§ **Instructions to follow**: In the entries below, filter for the word "measured" and copy every matching line.

[Dataset entries]
• • • • • • •

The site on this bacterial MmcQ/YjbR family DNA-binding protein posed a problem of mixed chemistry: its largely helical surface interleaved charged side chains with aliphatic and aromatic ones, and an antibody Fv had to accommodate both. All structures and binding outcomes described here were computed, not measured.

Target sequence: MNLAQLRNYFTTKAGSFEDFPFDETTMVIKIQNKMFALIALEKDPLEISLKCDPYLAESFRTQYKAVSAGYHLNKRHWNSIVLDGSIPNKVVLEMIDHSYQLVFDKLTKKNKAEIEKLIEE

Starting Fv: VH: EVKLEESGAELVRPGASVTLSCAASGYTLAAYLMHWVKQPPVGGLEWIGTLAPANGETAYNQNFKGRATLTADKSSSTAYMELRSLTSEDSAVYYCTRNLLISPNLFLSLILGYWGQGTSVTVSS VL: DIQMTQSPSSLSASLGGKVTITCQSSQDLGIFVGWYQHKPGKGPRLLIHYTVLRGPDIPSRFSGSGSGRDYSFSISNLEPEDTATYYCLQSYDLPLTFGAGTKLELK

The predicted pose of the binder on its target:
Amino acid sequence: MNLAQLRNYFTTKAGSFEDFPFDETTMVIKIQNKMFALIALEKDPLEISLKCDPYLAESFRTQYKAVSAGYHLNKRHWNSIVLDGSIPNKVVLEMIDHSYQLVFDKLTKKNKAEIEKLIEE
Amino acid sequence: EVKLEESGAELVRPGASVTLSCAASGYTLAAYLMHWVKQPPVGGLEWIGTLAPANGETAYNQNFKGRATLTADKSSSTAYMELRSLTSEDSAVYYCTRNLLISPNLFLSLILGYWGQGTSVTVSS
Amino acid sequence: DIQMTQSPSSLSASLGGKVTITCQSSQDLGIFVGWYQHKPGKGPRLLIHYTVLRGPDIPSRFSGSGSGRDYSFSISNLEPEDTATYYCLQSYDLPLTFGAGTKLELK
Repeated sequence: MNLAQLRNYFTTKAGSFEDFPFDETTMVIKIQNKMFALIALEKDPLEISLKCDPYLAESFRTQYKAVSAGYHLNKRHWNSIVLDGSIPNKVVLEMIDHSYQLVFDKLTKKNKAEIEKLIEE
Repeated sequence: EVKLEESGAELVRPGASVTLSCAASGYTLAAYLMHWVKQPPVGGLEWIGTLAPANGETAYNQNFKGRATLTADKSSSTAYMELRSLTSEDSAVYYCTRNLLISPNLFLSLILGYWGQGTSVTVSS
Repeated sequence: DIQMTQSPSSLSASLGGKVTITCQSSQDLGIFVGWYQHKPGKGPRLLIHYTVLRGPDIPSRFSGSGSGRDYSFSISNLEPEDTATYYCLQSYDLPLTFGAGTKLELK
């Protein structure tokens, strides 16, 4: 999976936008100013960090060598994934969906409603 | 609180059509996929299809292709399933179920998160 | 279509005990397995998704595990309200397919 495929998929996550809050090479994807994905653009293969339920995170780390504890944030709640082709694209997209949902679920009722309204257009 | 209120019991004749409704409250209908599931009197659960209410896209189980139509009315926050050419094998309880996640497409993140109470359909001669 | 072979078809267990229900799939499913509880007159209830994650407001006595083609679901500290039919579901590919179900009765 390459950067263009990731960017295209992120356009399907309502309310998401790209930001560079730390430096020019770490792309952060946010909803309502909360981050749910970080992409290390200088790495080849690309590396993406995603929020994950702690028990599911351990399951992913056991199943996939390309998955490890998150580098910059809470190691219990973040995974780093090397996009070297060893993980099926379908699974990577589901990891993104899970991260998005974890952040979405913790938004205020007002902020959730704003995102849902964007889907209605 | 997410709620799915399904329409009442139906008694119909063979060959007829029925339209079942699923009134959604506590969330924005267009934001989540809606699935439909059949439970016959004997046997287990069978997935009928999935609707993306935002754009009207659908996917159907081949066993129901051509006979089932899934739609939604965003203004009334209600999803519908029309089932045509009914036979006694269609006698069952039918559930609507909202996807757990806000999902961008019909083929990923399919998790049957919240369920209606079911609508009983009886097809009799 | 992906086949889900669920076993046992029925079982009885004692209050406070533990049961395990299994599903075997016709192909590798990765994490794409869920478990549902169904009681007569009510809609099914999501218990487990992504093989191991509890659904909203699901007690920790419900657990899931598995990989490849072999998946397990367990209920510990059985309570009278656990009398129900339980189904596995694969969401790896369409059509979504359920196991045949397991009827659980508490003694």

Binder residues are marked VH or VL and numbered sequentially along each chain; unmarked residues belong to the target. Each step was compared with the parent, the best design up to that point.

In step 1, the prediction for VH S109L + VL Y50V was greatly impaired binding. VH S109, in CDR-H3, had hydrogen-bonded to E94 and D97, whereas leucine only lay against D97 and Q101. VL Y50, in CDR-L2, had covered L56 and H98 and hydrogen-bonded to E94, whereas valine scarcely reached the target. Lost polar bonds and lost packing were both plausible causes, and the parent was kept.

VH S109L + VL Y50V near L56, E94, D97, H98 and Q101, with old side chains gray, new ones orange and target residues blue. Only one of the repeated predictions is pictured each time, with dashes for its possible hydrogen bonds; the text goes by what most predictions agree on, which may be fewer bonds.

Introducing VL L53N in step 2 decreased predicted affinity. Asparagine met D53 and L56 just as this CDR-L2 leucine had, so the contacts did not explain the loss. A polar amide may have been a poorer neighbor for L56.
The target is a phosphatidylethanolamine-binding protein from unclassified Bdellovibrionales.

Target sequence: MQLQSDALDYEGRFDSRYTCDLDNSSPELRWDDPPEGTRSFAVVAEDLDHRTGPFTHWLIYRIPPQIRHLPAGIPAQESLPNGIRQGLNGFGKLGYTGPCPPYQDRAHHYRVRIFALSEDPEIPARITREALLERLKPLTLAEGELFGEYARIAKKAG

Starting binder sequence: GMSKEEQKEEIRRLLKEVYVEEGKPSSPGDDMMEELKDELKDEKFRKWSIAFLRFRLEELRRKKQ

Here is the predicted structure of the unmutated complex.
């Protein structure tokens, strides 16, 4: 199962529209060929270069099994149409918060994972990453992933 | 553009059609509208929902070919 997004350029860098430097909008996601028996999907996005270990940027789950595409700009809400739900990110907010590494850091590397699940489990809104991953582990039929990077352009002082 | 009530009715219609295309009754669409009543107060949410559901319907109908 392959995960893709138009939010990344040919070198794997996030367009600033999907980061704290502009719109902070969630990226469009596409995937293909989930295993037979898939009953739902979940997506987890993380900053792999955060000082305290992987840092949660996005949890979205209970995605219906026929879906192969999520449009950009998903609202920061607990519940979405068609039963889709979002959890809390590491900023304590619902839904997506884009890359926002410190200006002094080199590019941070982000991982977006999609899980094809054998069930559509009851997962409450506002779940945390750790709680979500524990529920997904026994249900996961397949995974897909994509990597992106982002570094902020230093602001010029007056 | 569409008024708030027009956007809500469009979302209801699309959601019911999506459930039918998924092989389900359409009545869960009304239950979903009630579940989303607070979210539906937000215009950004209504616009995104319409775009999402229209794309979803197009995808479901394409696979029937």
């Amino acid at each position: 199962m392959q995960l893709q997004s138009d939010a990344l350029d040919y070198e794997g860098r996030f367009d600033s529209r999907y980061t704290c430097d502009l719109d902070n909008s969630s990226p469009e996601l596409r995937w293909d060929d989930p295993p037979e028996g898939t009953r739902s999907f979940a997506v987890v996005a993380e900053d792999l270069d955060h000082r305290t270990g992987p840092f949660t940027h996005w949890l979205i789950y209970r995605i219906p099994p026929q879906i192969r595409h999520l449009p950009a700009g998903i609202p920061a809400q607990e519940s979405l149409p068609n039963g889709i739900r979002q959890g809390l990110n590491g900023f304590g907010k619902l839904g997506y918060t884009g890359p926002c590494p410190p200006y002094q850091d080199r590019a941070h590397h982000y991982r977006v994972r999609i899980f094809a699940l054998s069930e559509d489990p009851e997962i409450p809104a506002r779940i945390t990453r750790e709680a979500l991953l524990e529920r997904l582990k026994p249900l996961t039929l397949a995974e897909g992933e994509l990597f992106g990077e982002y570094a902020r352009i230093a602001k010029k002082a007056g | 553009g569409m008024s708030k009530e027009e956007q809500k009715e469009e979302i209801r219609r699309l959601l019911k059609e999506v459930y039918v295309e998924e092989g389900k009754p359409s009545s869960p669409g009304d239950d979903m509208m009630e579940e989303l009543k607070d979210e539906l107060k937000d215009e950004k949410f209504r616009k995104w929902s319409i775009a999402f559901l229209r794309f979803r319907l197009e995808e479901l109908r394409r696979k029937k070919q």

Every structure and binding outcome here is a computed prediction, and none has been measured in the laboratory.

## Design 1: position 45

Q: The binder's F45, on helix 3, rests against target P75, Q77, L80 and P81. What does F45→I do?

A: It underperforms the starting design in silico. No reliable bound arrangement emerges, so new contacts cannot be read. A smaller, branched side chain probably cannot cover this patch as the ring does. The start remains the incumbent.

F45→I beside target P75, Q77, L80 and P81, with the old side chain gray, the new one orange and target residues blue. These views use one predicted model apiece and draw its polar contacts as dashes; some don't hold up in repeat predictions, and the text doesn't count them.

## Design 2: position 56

• • • • • • •

§ **Your response**:
The site on this bacterial MmcQ/YjbR family DNA-binding protein posed a problem of mixed chemistry: its largely helical surface interleaved charged side chains with aliphatic and aromatic ones, and an antibody Fv had to accommodate both. All structures and binding outcomes described here were computed, not measured.
Every structure and binding outcome here is a computed prediction, and none has been measured in the laboratory.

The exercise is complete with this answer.